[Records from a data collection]
--*--

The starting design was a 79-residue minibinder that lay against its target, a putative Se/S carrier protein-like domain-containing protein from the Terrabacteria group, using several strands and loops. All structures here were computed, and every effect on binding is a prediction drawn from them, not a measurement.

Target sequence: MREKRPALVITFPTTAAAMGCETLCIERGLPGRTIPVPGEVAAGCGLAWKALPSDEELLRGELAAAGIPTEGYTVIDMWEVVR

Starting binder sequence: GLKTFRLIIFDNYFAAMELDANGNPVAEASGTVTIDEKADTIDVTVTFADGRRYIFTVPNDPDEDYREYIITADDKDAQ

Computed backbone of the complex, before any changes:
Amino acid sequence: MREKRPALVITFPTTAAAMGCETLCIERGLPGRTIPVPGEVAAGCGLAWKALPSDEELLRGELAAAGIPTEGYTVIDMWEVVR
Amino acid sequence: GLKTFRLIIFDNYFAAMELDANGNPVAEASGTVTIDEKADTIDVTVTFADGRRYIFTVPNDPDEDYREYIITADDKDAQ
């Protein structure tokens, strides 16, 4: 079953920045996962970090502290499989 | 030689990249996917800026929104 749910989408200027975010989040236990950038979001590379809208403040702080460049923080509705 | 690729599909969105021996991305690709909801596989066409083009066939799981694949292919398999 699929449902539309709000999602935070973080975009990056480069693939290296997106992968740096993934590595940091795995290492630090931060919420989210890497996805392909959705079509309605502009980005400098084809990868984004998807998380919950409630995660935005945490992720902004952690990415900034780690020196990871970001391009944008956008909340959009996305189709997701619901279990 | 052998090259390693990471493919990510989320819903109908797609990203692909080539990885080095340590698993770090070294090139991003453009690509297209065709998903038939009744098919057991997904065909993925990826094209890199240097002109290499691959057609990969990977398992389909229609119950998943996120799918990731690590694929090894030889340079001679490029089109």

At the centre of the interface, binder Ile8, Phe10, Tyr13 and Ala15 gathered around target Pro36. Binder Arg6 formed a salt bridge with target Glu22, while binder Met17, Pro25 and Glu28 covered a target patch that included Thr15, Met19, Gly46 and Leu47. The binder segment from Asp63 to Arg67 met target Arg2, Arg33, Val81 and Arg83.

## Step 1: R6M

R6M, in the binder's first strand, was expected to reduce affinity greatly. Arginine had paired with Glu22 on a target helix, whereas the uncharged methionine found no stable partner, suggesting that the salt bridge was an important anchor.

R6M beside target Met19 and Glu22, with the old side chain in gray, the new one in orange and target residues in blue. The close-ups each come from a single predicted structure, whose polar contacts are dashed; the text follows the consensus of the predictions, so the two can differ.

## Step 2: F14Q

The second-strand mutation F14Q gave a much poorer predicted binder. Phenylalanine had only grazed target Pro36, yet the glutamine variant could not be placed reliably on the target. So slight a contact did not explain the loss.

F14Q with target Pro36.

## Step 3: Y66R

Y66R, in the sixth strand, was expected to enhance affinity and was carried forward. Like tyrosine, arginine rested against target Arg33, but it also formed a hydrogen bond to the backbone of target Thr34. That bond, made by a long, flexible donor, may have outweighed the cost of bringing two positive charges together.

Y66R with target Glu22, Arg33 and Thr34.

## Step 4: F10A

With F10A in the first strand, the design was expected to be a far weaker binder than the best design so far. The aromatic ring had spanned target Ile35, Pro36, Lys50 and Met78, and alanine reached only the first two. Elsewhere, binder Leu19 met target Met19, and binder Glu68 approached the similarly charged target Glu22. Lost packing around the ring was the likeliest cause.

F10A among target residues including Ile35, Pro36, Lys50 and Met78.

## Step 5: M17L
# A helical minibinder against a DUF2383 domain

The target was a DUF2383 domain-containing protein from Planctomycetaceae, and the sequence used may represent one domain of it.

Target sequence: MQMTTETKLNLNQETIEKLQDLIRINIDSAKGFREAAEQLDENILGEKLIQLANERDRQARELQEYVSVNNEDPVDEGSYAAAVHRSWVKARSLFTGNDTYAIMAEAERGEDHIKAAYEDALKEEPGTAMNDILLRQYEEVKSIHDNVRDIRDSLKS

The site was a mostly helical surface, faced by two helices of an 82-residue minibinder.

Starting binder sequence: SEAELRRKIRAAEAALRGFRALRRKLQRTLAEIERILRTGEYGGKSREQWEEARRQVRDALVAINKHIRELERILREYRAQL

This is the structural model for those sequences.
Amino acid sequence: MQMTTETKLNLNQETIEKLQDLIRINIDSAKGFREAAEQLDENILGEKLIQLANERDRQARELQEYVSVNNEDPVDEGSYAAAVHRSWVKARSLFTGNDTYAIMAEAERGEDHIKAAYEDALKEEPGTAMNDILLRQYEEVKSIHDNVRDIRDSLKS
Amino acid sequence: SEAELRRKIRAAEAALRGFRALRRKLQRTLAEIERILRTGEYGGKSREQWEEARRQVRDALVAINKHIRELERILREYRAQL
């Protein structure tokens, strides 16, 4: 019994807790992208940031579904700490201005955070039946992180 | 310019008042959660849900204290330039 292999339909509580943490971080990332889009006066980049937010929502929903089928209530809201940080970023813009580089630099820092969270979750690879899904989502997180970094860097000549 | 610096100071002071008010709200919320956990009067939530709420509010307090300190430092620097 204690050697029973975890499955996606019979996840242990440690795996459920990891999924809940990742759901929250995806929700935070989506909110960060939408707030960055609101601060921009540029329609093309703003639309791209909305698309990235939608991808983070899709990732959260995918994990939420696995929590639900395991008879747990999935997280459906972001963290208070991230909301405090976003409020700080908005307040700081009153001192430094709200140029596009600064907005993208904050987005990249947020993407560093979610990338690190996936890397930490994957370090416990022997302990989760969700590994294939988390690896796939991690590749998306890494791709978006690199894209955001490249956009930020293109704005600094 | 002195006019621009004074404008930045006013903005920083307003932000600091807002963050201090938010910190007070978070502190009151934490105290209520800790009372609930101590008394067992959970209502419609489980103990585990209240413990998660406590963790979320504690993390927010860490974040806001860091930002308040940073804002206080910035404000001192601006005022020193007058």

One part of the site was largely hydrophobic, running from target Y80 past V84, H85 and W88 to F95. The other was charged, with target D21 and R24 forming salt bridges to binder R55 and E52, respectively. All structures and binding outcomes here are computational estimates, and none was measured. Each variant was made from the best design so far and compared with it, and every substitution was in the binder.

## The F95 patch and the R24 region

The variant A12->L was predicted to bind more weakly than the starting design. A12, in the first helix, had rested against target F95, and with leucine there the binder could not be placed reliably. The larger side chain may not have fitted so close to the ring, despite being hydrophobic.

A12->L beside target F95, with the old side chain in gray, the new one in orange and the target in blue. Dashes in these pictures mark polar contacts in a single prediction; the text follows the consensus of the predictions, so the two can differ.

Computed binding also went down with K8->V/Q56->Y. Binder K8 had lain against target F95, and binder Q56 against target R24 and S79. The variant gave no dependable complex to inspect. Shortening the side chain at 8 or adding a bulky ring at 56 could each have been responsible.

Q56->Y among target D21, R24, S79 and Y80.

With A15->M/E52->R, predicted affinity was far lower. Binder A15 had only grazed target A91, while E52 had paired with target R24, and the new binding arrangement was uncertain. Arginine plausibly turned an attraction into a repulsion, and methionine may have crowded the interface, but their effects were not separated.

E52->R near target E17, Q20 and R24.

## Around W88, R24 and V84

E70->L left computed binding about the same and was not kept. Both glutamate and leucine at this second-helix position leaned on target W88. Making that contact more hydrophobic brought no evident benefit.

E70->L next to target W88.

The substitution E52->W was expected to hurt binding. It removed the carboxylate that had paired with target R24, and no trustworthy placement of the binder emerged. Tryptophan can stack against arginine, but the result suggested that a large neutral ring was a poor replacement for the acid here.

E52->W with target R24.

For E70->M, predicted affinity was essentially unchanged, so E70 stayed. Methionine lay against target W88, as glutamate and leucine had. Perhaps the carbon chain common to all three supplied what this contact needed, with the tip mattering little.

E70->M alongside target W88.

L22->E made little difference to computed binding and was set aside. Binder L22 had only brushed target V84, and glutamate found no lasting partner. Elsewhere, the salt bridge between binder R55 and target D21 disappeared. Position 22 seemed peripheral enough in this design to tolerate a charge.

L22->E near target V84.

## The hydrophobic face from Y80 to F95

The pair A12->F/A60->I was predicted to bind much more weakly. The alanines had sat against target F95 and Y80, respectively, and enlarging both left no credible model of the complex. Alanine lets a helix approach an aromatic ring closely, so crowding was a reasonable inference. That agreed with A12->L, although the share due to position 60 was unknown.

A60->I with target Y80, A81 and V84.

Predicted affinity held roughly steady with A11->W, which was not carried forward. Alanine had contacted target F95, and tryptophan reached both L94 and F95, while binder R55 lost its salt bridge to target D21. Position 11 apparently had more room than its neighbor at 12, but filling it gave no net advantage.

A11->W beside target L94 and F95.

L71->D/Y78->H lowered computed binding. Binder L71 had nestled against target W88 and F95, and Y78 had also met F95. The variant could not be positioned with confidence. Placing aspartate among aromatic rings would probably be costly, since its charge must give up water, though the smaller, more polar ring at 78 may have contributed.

--*--

**The problem:**
Count every line of the entries that holds the string "best". Please answer with the count alone.

**Worked solution:**
2